Siamo alla IV Domenica di Quaresima e Gesù ritorna sulla Misericordia gratuita e preveniente di Dio che ci converte. Oggi la parabola evangelica è una delle più conosciute: denominata dai Padri della Chiesa “il Vangelo nel Vangelo”, è la parabola del “figliol prodigo” meglio definibile come la parabola del “Padre misericordioso”.

Abbiamo ascoltato che “si avvicinavano a Gesù tutti i pubblicani e i peccatori per ascoltarlo. I farisei e gli scribi mormoravano dicendo: «costui accoglie i peccatori e mangia con loro». Ed Egli disse loro questa parabola”. Gesù, dunque, dice ai religiosi del tempo, i farisei e gli scribi, che si mostra pubblicamente “amico dei pubblicani e dei peccatori” (Lc 7, 34) per mostrare loro che sono talmente ciechi da non riconoscersi peccatori e non capire che Lui è “venuto a cercare e a salvare ciò che è perduto” (cfr. Lc 19, 10).

Gesù mostra un Dio che è Padre e attende solo che ci riconosciamo peccatori e accettiamo che Egli ricopra le nostre cadute con la Sua misericordia infinita ed inesauribile. Leggiamo, infatti, a conclusione delle due brevi parabole precedenti: “vi è più gioia in cielo per un peccatore convertito, che per novantanove giusti che non hanno bisogno di conversione” (Lc 15, 17).

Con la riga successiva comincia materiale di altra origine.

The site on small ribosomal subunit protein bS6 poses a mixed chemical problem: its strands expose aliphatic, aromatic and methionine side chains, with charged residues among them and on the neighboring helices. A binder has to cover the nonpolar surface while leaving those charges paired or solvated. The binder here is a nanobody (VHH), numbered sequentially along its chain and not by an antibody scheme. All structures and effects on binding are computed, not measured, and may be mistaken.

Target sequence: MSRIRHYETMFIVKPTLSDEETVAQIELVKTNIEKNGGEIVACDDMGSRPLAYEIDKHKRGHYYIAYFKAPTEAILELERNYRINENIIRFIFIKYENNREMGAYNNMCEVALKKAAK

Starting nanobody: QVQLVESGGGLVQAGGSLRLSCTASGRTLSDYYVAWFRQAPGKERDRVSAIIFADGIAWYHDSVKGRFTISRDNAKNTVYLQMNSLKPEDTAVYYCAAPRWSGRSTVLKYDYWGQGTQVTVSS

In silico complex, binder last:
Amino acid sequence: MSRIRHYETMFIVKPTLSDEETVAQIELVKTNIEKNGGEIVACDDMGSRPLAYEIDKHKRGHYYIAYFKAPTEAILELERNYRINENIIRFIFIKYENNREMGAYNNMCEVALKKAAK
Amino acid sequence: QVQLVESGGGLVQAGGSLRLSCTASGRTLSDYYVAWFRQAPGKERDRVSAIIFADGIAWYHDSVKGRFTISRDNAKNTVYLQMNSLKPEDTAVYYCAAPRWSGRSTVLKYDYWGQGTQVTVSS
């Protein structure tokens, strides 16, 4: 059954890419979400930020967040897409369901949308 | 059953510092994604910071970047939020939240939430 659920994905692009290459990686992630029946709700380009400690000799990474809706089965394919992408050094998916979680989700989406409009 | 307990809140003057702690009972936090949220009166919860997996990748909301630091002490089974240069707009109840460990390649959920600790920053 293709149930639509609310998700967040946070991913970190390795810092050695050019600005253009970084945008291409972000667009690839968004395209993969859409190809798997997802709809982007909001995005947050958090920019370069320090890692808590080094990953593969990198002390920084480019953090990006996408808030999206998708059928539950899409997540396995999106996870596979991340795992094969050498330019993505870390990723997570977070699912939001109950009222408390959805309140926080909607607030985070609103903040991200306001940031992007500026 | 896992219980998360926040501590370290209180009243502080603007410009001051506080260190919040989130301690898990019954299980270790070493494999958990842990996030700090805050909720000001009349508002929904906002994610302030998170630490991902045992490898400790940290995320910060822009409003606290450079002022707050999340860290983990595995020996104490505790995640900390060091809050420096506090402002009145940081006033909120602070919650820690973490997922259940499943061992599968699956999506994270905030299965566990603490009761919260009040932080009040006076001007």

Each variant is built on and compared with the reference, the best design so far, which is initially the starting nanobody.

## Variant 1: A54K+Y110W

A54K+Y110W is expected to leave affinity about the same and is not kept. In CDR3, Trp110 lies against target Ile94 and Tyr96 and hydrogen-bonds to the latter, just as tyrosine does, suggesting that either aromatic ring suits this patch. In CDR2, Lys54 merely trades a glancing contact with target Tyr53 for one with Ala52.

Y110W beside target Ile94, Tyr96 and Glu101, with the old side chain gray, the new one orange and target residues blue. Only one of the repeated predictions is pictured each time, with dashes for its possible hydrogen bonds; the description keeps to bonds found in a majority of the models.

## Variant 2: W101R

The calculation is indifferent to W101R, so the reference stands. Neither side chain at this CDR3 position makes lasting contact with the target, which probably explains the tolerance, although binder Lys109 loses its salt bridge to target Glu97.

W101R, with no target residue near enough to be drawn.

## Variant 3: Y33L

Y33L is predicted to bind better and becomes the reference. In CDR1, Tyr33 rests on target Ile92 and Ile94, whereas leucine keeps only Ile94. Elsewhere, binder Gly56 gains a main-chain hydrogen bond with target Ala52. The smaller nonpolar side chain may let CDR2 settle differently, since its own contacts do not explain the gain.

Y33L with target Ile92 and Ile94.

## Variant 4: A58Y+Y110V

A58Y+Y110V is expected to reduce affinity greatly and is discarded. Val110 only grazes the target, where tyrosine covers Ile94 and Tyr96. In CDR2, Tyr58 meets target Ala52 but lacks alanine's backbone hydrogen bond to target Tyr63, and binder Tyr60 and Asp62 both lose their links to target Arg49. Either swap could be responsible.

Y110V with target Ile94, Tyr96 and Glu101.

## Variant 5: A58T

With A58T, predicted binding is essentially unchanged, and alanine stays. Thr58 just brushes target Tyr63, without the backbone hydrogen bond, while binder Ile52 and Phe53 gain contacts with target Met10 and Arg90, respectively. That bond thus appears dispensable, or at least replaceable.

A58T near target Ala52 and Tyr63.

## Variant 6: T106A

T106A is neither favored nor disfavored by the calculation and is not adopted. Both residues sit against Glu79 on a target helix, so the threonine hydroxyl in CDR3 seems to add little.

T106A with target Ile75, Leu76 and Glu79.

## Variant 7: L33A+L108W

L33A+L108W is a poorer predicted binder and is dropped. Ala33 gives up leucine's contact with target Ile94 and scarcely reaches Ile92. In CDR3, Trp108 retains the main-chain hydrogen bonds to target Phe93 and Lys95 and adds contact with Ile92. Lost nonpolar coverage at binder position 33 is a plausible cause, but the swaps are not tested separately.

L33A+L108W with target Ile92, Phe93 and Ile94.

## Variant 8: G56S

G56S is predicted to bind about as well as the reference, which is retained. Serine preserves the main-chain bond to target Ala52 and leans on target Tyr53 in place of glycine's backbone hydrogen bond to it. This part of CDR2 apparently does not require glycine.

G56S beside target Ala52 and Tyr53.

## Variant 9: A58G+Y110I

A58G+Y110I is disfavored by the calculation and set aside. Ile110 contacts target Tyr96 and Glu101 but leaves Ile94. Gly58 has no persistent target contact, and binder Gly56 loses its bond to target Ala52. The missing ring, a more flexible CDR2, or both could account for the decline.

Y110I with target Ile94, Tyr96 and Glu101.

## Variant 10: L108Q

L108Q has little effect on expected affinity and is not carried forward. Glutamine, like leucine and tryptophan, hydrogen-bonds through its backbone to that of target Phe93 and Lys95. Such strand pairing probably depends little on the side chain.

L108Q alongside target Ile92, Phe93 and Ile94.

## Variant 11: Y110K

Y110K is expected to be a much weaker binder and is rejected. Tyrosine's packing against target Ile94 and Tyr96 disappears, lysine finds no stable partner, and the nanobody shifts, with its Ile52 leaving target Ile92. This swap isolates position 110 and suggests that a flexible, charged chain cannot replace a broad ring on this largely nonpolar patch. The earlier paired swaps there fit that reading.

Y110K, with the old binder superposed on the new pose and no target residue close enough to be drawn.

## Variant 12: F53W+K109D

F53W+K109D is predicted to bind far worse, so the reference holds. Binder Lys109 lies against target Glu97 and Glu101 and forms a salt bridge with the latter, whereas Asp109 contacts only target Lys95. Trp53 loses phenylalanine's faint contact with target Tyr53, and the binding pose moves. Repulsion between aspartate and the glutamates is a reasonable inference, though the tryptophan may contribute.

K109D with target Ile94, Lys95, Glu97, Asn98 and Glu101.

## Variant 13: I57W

La parabola così inizia: “Un uomo aveva due figli. Il più giovane dei due disse al padre: «padre, dammi la parte di patrimonio che mi spetta»”. Quando un figlio chiede a suo padre l’eredità che gli spetta è come se lo dichiarasse morto. Eppure quel padre acconsente, lascia che, nella libertà, il figlio rompa il legame di amore con lui. Il figlio “partì per un paese lontano e là sperperò il suo patrimonio vivendo in modo dissoluto”. La scelta del figlio si rivela “mortifera” perché lo prostra in una condizione di bisogno assoluto tanto da costringerlo a pascolare i maiali ritenuti dagli ebrei animali impuri. Avrebbe voluto saziarsi con le carrube di cui si nutrivano i porci; ma nessuno gli dava nulla. 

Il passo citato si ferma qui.